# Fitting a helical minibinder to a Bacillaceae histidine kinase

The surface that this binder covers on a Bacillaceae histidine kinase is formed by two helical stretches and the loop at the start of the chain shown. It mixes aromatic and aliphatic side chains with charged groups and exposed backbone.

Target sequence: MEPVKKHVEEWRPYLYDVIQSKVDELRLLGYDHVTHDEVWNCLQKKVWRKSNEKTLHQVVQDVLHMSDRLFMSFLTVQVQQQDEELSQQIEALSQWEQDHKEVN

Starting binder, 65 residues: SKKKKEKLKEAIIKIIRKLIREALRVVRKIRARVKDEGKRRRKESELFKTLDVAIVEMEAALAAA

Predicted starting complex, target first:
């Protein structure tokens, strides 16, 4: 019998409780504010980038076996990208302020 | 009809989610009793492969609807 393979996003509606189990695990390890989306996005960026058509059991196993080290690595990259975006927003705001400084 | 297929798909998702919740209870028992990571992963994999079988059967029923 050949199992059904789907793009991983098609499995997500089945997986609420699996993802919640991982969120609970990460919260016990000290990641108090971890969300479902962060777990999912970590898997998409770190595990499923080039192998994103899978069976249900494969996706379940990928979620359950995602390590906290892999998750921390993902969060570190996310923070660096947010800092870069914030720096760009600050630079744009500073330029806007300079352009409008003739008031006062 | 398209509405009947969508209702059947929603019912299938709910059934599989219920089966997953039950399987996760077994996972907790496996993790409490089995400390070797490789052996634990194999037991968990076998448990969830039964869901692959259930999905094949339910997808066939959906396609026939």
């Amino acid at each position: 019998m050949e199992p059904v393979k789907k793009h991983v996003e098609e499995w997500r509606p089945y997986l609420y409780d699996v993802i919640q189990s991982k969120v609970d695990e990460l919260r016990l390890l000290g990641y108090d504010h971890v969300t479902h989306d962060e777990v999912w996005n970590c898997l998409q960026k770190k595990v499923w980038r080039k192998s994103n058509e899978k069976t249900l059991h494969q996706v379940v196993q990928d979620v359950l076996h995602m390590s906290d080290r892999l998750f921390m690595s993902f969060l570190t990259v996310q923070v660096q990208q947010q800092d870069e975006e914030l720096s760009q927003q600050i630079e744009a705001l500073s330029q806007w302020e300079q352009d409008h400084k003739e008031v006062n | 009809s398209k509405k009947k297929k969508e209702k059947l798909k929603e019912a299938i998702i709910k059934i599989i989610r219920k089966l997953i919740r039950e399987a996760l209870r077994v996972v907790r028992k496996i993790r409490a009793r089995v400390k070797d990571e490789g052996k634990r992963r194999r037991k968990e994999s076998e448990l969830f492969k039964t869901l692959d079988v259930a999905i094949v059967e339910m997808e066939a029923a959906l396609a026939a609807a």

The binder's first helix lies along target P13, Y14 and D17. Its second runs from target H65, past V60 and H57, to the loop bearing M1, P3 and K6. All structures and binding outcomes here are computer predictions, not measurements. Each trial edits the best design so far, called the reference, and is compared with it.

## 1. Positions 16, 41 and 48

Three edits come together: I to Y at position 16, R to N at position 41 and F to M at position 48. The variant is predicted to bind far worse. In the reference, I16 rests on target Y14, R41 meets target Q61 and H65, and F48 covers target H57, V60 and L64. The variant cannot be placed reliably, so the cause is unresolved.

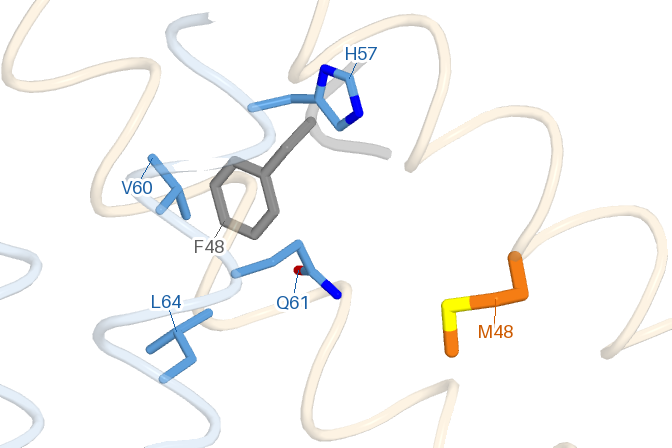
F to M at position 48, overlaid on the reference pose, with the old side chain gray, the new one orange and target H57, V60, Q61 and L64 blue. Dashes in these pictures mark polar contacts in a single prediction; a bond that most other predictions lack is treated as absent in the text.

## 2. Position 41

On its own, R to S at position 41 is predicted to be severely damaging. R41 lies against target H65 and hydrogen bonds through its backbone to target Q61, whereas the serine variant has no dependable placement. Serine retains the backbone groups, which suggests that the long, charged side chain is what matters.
* * *
=== Problem to work on ===
Reproduce the full listing verbatim so that only the pictures are missing.

=== Output of the task ===
# Fitting a helical minibinder to a Bacillaceae histidine kinase

The surface that this binder covers on a Bacillaceae histidine kinase is formed by two helical stretches and the loop at the start of the chain shown. It mixes aromatic and aliphatic side chains with charged groups and exposed backbone.

Target sequence: MEPVKKHVEEWRPYLYDVIQSKVDELRLLGYDHVTHDEVWNCLQKKVWRKSNEKTLHQVVQDVLHMSDRLFMSFLTVQVQQQDEELSQQIEALSQWEQDHKEVN

Starting binder, 65 residues: SKKKKEKLKEAIIKIIRKLIREALRVVRKIRARVKDEGKRRRKESELFKTLDVAIVEMEAALAAA

Predicted starting complex, target first:
């Protein structure tokens, strides 16, 4: 019998409780504010980038076996990208302020 | 009809989610009793492969609807 393979996003509606189990695990390890989306996005960026058509059991196993080290690595990259975006927003705001400084 | 297929798909998702919740209870028992990571992963994999079988059967029923 050949199992059904789907793009991983098609499995997500089945997986609420699996993802919640991982969120609970990460919260016990000290990641108090971890969300479902962060777990999912970590898997998409770190595990499923080039192998994103899978069976249900494969996706379940990928979620359950995602390590906290892999998750921390993902969060570190996310923070660096947010800092870069914030720096760009600050630079744009500073330029806007300079352009409008003739008031006062 | 398209509405009947969508209702059947929603019912299938709910059934599989219920089966997953039950399987996760077994996972907790496996993790409490089995400390070797490789052996634990194999037991968990076998448990969830039964869901692959259930999905094949339910997808066939959906396609026939």
């Amino acid at each position: 019998m050949e199992p059904v393979k789907k793009h991983v996003e098609e499995w997500r509606p089945y997986l609420y409780d699996v993802i919640q189990s991982k969120v609970d695990e990460l919260r016990l390890l000290g990641y108090d504010h971890v969300t479902h989306d962060e777990v999912w996005n970590c898997l998409q960026k770190k595990v499923w980038r080039k192998s994103n058509e899978k069976t249900l059991h494969q996706v379940v196993q990928d979620v359950l076996h995602m390590s906290d080290r892999l998750f921390m690595s993902f969060l570190t990259v996310q923070v660096q990208q947010q800092d870069e975006e914030l720096s760009q927003q600050i630079e744009a705001l500073s330029q806007w302020e300079q352009d409008h400084k003739e008031v006062n | 009809s398209k509405k009947k297929k969508e209702k059947l798909k929603e019912a299938i998702i709910k059934i599989i989610r219920k089966l997953i919740r039950e399987a996760l209870r077994v996972v907790r028992k496996i993790r409490a009793r089995v400390k070797d990571e490789g052996k634990r992963r194999r037991k968990e994999s076998e448990l969830f492969k039964t869901l692959d079988v259930a999905i094949v059967e339910m997808e066939a029923a959906l396609a026939a609807a």

The binder's first helix lies along target P13, Y14 and D17. Its second runs from target H65, past V60 and H57, to the loop bearing M1, P3 and K6. All structures and binding outcomes here are computer predictions, not measurements. Each trial edits the best design so far, called the reference, and is compared with it.

## 1. Positions 16, 41 and 48

Three edits come together: I to Y at position 16, R to N at position 41 and F to M at position 48. The variant is predicted to bind far worse. In the reference, I16 rests on target Y14, R41 meets target Q61 and H65, and F48 covers target H57, V60 and L64. The variant cannot be placed reliably, so the cause is unresolved.

F to M at position 48, overlaid on the reference pose, with the old side chain gray, the new one orange and target H57, V60, Q61 and L64 blue. Dashes in these pictures mark polar contacts in a single prediction; a bond that most other predictions lack is treated as absent in the text.

## 2. Position 41

On its own, R to S at position 41 is predicted to be severely damaging. R41 lies against target H65 and hydrogen bonds through its backbone to target Q61, whereas the serine variant has no dependable placement. Serine retains the backbone groups, which suggests that the long, charged side chain is what matters.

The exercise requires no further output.